Froken got to her feet without a word, and still looking contemptuous and sullen, walked out of the room. They watched her go with gloomy approbation; her silence was comment enough.

"It is a pity that this should have happened, when everything was going so well," Wragg said, producing another of her unhelpful offerings. She was like someone running round with black-currant lozenges to the victims of an earthquake. "Everyone has been so pleased with their posts, and-"

"Do you think she will come to her senses when she has had time to think it over?" Lux asked Madame.

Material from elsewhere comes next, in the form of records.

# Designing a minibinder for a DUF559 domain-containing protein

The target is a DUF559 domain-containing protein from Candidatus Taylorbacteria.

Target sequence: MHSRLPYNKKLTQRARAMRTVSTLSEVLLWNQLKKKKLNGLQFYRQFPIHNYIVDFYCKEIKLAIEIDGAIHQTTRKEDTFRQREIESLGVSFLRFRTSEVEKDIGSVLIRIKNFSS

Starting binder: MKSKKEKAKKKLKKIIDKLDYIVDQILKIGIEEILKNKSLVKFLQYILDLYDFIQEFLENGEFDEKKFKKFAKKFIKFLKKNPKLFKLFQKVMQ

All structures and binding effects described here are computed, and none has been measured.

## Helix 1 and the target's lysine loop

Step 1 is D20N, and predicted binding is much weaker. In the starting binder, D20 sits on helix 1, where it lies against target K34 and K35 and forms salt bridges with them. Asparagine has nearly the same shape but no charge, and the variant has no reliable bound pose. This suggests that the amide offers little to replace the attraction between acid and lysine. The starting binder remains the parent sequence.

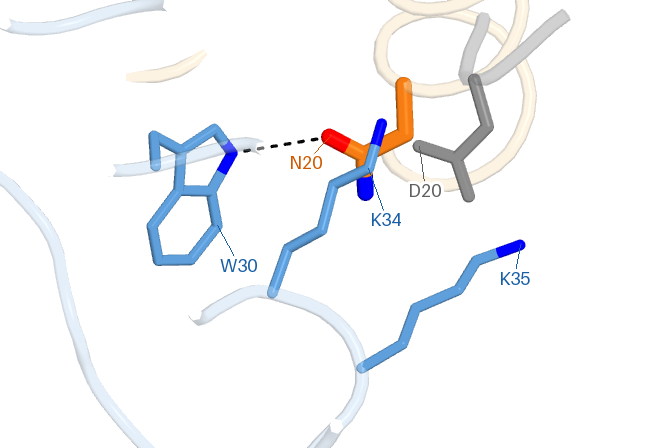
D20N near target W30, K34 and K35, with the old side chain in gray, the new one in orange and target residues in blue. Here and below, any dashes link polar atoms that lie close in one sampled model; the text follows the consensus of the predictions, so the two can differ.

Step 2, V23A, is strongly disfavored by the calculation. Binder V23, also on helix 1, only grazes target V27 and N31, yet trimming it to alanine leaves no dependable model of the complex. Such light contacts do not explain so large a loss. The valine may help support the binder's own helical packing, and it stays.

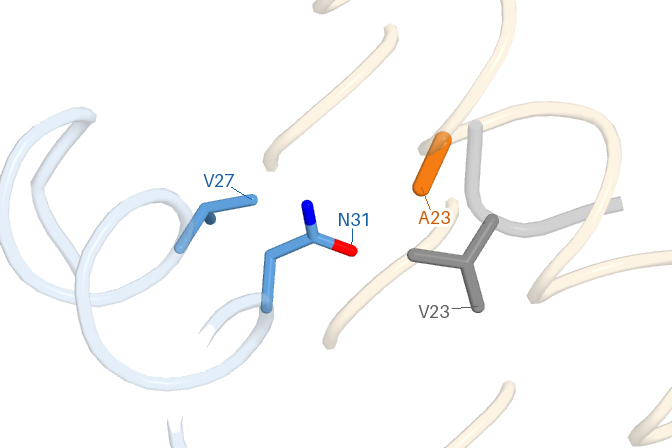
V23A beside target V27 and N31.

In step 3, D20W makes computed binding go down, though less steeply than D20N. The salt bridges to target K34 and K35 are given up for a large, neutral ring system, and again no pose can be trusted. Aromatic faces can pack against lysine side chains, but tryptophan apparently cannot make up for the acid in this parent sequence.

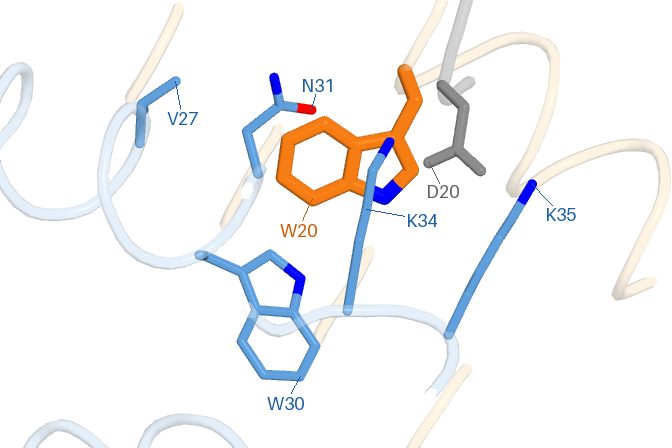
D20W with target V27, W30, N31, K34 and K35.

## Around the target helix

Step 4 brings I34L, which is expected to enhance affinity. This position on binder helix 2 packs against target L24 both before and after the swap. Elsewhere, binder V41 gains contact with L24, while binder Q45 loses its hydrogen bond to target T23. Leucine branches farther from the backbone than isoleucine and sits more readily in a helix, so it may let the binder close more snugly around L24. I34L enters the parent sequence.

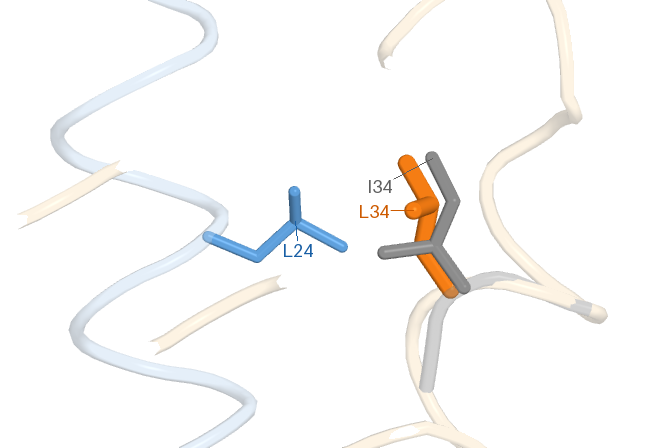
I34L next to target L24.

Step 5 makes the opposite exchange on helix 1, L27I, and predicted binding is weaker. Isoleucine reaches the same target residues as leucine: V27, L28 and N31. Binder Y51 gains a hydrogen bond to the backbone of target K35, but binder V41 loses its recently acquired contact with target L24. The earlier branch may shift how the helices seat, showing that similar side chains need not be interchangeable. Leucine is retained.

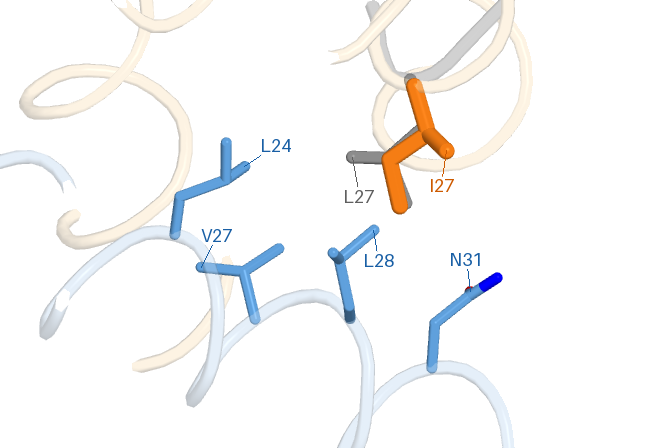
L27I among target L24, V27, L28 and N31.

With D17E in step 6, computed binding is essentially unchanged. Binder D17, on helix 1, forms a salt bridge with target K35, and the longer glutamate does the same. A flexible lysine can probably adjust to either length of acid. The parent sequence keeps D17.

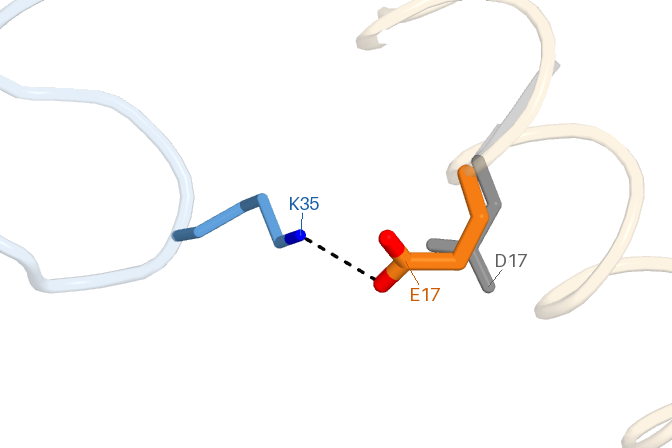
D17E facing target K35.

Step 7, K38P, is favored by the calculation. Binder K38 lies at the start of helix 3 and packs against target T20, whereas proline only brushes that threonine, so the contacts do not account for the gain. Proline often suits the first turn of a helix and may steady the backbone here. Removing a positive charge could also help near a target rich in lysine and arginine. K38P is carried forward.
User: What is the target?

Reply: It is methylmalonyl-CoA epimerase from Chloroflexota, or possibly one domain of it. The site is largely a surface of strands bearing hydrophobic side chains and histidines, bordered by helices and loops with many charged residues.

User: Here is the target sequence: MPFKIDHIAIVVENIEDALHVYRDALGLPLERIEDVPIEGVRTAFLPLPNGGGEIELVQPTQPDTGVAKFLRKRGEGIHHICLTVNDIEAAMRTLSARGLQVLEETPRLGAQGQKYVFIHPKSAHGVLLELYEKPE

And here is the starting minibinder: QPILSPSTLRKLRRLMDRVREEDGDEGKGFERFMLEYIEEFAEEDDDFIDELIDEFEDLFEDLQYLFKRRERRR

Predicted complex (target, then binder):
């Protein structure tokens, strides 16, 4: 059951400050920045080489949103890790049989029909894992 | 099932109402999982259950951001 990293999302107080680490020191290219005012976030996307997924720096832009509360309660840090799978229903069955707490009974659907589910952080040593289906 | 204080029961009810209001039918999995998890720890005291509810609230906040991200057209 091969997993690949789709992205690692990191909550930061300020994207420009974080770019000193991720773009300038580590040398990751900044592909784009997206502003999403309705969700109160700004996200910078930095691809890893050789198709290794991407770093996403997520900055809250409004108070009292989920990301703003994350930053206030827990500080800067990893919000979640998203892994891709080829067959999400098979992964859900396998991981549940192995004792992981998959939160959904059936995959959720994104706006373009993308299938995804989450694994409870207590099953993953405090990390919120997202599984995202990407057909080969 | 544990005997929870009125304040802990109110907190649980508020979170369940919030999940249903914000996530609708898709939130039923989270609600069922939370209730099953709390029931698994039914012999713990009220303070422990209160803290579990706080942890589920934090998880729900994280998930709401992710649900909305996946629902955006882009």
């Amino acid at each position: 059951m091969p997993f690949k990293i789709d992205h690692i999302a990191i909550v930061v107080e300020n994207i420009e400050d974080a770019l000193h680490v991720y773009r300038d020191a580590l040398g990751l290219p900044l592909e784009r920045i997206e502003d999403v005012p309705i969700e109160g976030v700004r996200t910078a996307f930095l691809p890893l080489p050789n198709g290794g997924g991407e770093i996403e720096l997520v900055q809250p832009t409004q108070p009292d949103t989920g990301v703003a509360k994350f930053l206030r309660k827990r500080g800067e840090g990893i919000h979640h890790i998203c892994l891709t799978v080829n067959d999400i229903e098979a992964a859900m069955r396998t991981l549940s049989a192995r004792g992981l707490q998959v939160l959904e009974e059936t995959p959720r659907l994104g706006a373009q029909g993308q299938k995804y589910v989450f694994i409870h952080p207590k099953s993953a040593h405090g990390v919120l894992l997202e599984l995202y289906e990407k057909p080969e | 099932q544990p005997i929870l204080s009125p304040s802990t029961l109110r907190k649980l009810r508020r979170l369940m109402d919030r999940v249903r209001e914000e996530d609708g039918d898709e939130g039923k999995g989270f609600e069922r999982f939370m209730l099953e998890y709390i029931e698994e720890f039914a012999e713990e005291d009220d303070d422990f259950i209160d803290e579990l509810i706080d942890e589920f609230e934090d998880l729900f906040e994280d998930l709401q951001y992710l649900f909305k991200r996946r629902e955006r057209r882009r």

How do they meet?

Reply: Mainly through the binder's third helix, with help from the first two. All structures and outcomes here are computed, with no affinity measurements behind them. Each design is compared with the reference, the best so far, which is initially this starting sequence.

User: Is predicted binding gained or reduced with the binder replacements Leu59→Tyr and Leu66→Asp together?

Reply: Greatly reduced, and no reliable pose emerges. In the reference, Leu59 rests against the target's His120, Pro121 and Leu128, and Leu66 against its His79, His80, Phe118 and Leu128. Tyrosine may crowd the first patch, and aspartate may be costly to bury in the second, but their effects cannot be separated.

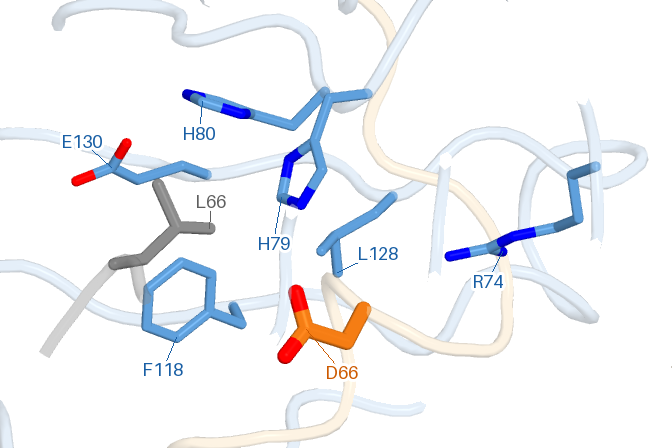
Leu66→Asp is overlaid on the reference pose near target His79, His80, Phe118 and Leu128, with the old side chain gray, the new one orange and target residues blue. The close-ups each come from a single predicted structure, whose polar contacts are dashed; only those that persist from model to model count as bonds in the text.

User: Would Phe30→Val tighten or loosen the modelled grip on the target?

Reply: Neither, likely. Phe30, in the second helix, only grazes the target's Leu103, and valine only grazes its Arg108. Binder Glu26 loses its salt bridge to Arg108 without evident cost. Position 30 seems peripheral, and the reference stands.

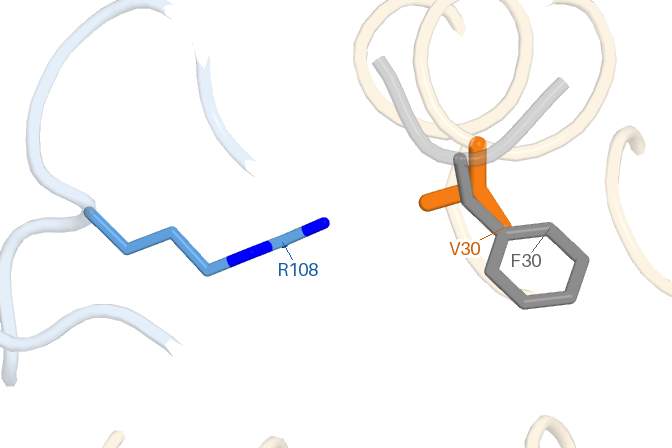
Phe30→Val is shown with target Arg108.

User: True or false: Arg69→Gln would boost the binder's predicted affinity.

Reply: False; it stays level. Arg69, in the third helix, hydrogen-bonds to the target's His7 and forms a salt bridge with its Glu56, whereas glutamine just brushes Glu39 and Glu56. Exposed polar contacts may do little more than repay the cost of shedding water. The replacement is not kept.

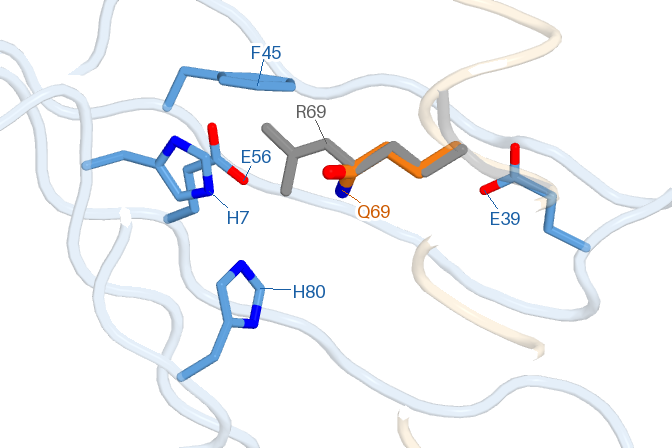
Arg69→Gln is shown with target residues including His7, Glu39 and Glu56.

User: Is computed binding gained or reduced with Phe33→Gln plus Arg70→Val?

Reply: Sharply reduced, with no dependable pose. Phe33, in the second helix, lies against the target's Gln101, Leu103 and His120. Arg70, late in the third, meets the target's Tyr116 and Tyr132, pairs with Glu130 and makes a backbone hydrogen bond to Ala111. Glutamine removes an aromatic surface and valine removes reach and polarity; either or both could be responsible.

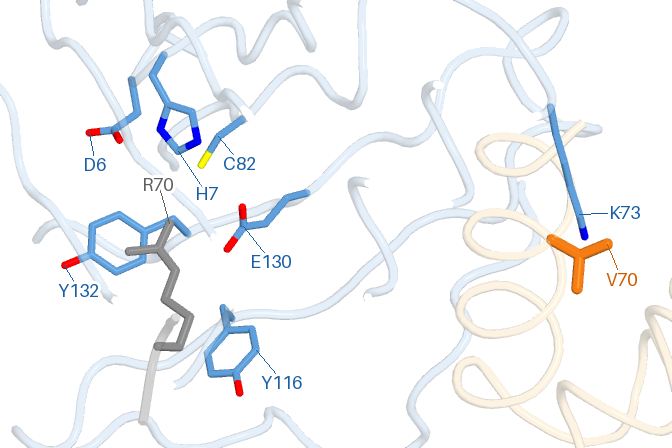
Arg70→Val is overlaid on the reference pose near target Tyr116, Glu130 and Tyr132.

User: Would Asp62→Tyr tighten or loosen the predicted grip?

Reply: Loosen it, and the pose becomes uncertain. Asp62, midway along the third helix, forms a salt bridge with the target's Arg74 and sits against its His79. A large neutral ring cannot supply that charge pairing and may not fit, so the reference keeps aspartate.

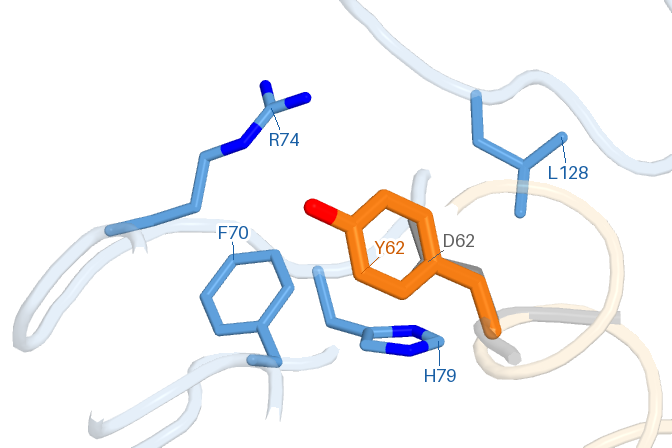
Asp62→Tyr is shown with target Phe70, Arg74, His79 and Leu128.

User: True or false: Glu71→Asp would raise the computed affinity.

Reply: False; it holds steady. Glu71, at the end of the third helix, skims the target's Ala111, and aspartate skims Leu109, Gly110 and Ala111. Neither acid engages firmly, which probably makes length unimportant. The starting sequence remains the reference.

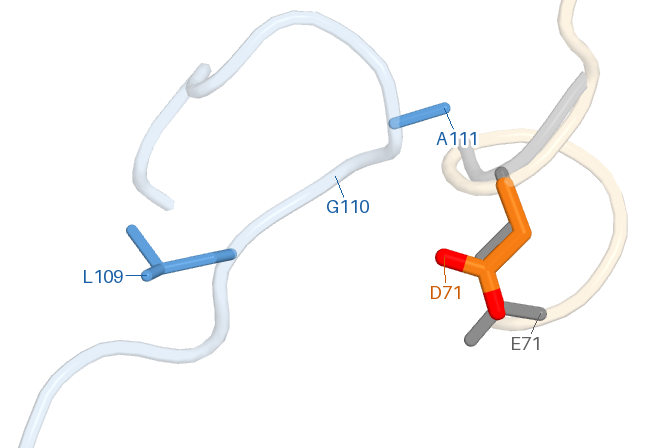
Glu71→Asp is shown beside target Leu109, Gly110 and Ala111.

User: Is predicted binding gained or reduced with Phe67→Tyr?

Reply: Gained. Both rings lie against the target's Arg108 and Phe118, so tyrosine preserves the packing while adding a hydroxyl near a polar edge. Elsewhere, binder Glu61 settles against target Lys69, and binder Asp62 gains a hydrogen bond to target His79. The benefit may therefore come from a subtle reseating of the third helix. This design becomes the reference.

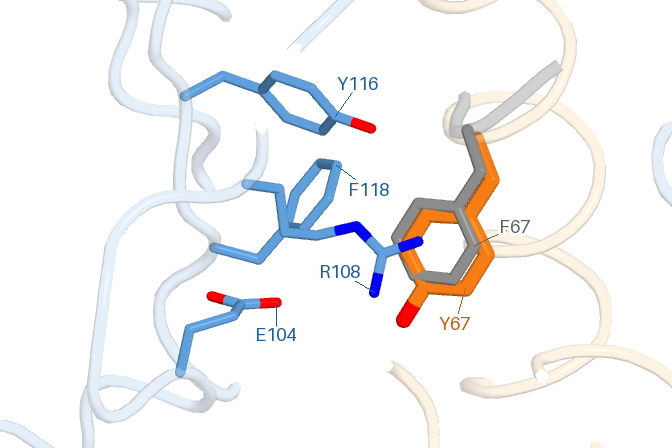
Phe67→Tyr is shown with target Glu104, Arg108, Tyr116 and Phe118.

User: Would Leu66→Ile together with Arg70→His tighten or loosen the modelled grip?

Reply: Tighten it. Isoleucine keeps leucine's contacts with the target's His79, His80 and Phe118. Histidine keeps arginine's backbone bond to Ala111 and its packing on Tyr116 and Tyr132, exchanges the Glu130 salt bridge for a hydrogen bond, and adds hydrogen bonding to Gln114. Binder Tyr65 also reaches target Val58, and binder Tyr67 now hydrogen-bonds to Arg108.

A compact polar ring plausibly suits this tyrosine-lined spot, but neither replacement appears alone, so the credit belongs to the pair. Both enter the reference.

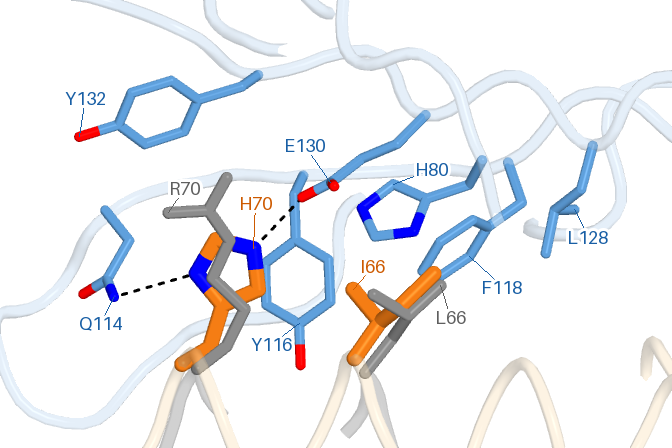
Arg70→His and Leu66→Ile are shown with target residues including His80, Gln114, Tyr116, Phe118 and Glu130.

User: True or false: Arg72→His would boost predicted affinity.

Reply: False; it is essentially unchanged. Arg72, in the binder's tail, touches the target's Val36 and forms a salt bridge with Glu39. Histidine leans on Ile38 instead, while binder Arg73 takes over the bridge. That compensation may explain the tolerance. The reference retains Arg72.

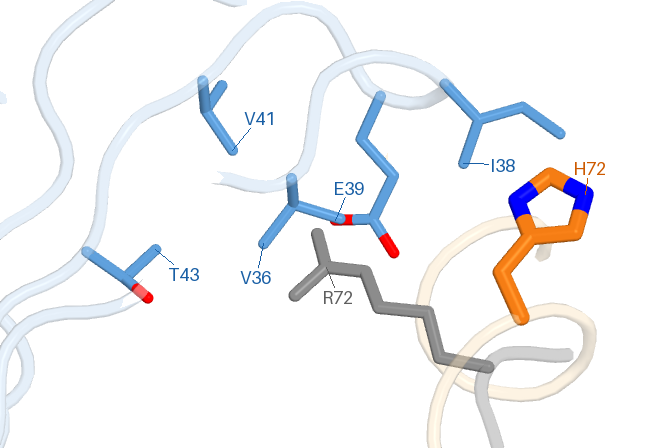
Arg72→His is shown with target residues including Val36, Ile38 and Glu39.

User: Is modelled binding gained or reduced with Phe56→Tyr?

"She has been thinking it over for nearly a week. Or rather she has had it settled in her mind for nearly a week; so that by now it has become established fact and she will not be able to see it any other way."

"And yet she couldn't have been sure about it-I mean, sure of our reaction-or she would not have kept it to herself until now. Perhaps when she thinks it over-"

"When she thinks it over she will remember that Catherine Lux questioned the Royal Prerogative-"

"But there is a Board in the background. There is no question of Divine Right. There must be someone who can be appealed to against her decision. An injustice like this can't be allowed to happen just because-"

"Of course there is a Board. You met them when you got the job here. You see one of them when she comes to supper on the Friday nights when the lecture happens to be on Yoga, or Theosophy, or Voodoo, or what not. A greedy slug in amber beads and black satin, with the brains of a louse. She thinks Henrietta is wonderful. So do the rest of the Board. And so, let me say it here and now, do I. That is what makes it all so shocking. That Henrietta, the shrewd Henrietta who built this place up from something not much better than a dame's school, should be so blind, so suddenly devoid of the most elementary judgment-it's fantastic. Fantastic!"

"But there must be something we can do-"

"My good if tactless Catherine," Madame said rising gracefully to her feet, "all we can do is go to our rooms and pray." She reached for the scarf that even in the hottest weather draped her thin body as she moved from one room to another. "There are also the lesser resorts of aspirin and a hot bath. They may not move the Almighty but they are beneficial to the blood pressure." She floated out of the room; as nearly without substance as a human being can be.